Across all the entries, tally the lines holding the word "only", and give the number by itself.

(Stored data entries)
--- START ---
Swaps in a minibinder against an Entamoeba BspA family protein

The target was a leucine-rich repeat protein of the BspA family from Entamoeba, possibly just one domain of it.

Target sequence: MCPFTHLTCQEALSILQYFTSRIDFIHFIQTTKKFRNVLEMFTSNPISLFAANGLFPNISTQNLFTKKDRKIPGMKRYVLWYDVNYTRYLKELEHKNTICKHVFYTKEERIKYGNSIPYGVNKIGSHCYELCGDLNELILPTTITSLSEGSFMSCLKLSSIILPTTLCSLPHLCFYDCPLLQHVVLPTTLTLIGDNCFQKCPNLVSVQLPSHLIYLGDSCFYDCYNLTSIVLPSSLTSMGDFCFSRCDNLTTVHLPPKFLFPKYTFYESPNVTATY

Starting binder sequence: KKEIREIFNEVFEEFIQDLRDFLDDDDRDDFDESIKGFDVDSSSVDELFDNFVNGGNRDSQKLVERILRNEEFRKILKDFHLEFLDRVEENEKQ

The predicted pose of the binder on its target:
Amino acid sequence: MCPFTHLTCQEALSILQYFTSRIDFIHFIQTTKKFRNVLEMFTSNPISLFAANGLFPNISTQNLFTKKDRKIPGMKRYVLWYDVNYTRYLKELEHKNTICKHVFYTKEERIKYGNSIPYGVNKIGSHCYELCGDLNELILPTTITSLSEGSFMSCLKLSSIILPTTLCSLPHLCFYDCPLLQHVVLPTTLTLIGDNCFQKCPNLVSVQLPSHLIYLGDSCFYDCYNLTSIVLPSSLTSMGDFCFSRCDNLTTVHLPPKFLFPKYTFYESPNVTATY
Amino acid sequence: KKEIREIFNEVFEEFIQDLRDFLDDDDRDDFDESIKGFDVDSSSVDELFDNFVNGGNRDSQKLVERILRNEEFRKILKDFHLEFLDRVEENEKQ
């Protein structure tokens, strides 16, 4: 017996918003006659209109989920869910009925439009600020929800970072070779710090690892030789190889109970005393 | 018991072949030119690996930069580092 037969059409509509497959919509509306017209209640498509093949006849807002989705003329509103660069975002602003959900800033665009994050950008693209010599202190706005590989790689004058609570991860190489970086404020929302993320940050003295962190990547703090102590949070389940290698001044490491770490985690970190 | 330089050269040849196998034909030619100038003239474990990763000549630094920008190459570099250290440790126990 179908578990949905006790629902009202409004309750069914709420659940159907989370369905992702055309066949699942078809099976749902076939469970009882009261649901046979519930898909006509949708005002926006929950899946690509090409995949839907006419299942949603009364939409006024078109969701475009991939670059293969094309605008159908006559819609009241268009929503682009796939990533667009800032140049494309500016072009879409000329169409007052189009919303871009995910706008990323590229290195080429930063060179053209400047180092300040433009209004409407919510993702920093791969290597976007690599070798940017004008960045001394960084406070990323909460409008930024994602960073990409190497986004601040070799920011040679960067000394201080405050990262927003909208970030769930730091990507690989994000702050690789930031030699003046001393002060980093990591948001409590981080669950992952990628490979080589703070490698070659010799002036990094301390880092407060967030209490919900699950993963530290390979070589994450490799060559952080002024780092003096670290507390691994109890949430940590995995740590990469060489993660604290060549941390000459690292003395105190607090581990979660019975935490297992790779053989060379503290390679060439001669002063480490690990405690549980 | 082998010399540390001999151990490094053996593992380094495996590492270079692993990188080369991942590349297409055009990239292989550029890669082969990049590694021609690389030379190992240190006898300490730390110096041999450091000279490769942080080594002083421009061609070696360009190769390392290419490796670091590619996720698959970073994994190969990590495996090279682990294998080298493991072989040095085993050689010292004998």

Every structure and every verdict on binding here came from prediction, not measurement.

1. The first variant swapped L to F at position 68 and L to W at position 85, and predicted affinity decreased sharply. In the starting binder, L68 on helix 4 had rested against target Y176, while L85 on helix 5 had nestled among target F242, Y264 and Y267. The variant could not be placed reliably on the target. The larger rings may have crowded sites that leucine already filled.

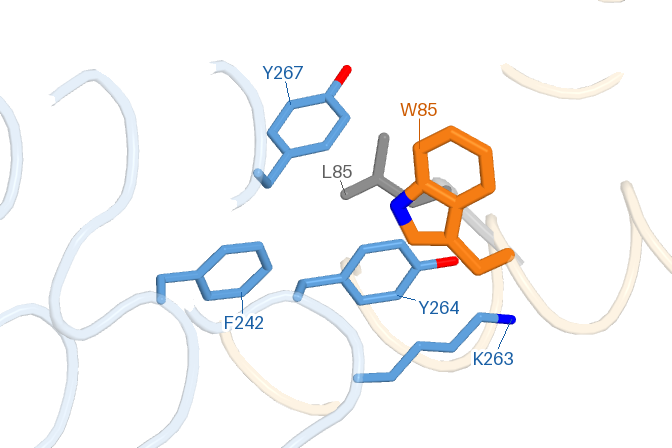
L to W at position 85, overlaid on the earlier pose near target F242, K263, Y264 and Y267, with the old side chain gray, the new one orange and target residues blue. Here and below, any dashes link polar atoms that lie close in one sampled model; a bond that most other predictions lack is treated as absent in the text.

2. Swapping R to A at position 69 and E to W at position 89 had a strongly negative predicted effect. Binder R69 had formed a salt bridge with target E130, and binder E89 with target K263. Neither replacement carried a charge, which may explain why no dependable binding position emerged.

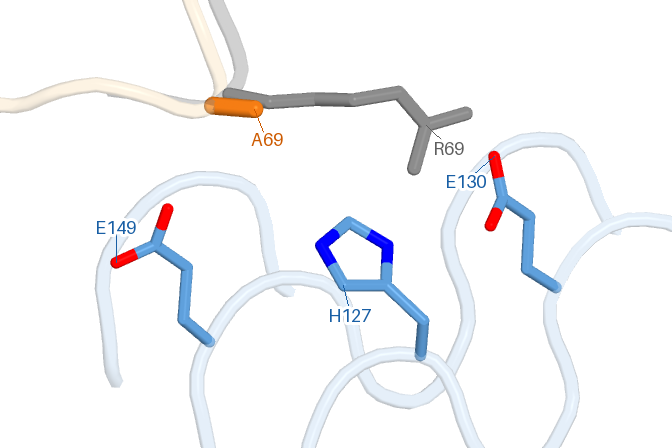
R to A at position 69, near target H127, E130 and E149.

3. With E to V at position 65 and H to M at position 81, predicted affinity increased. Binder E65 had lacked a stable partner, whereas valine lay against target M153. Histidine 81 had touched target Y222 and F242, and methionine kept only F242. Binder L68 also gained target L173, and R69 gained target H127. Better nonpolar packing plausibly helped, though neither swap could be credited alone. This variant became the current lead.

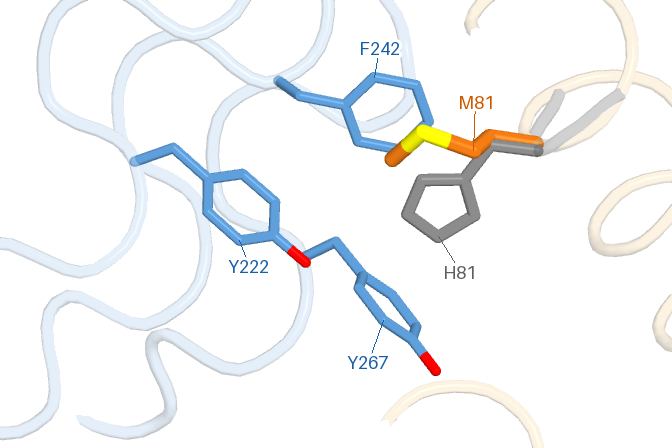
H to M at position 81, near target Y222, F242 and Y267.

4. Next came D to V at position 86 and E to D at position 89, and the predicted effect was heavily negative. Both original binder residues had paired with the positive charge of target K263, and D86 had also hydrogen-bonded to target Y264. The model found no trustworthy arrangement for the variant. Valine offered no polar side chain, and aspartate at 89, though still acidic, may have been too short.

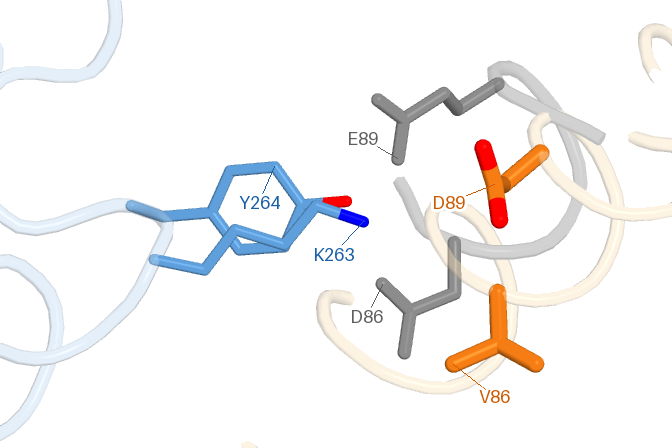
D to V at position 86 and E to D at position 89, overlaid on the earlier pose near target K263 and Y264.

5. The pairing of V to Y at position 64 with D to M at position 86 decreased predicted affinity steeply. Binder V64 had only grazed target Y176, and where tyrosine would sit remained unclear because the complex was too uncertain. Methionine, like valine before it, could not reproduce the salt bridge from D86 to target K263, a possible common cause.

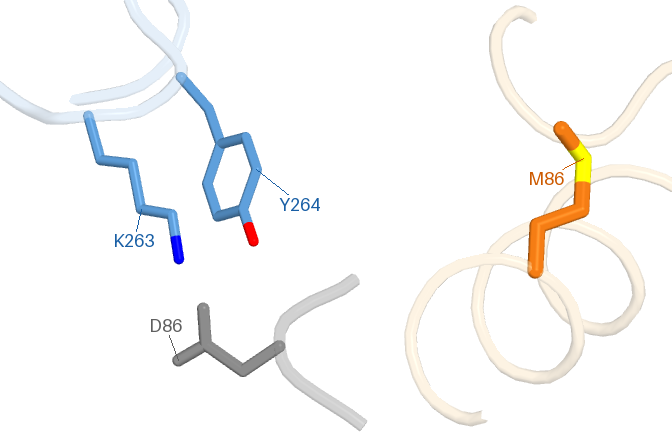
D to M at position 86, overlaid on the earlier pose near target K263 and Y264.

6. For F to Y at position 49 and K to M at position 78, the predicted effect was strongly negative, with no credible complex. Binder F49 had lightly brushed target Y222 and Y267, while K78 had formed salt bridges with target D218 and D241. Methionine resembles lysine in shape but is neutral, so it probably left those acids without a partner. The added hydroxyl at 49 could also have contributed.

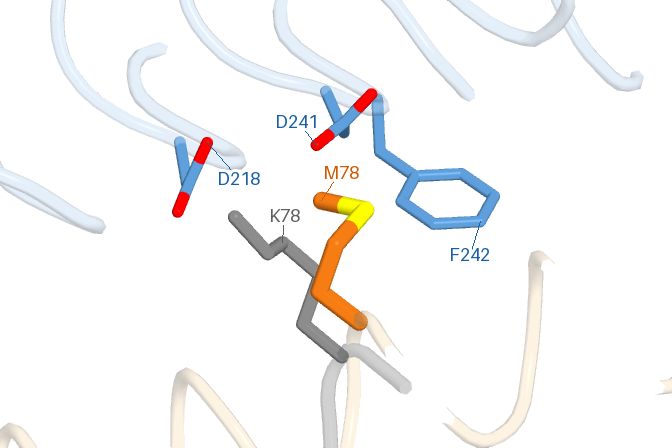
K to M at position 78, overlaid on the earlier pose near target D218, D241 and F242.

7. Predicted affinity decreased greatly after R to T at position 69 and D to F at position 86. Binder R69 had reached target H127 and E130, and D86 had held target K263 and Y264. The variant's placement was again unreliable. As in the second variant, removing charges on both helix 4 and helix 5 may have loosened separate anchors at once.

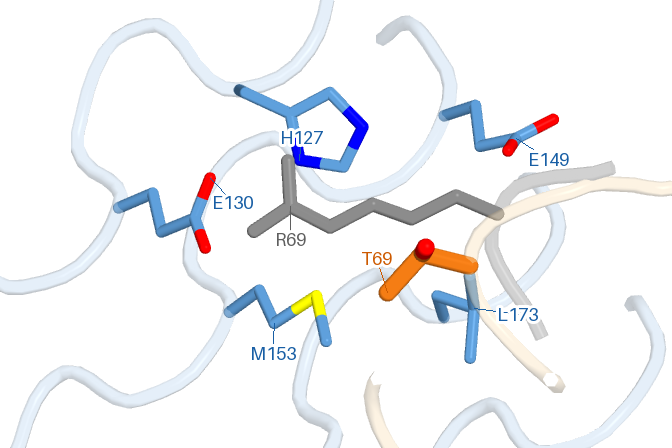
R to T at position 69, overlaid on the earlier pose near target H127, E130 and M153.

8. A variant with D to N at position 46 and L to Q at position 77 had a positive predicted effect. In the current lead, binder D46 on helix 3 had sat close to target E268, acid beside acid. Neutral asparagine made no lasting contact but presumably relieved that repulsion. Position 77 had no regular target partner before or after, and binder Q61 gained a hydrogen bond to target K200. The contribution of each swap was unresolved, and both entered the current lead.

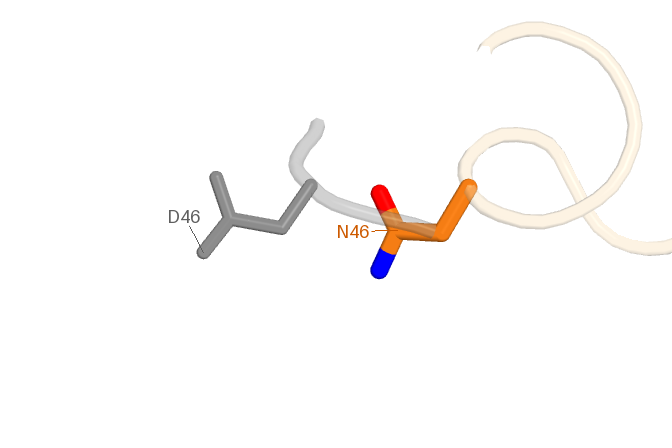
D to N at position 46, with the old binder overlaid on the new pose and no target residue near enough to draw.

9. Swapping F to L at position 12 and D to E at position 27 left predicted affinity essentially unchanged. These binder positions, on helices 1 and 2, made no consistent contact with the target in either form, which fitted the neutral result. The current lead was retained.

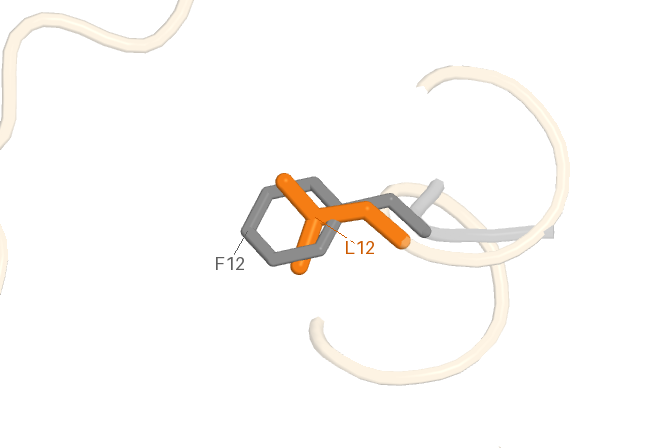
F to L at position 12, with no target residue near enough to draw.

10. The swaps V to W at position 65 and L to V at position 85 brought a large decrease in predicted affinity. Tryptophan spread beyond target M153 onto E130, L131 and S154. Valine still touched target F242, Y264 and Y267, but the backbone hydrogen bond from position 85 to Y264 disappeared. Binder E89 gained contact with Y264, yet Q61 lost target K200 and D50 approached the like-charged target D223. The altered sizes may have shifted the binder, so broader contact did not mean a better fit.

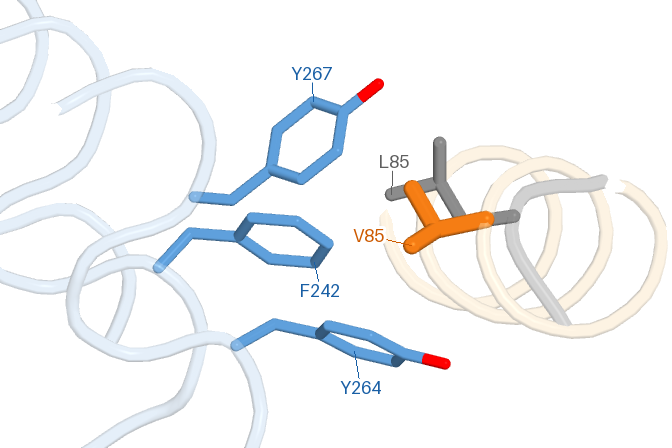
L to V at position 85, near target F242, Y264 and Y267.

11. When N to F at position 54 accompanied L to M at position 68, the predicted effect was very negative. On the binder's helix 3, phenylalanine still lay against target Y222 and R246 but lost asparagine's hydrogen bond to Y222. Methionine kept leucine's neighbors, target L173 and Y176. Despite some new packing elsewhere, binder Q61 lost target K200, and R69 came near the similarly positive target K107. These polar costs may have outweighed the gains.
--- END ---
» WRITTEN ANSWER
2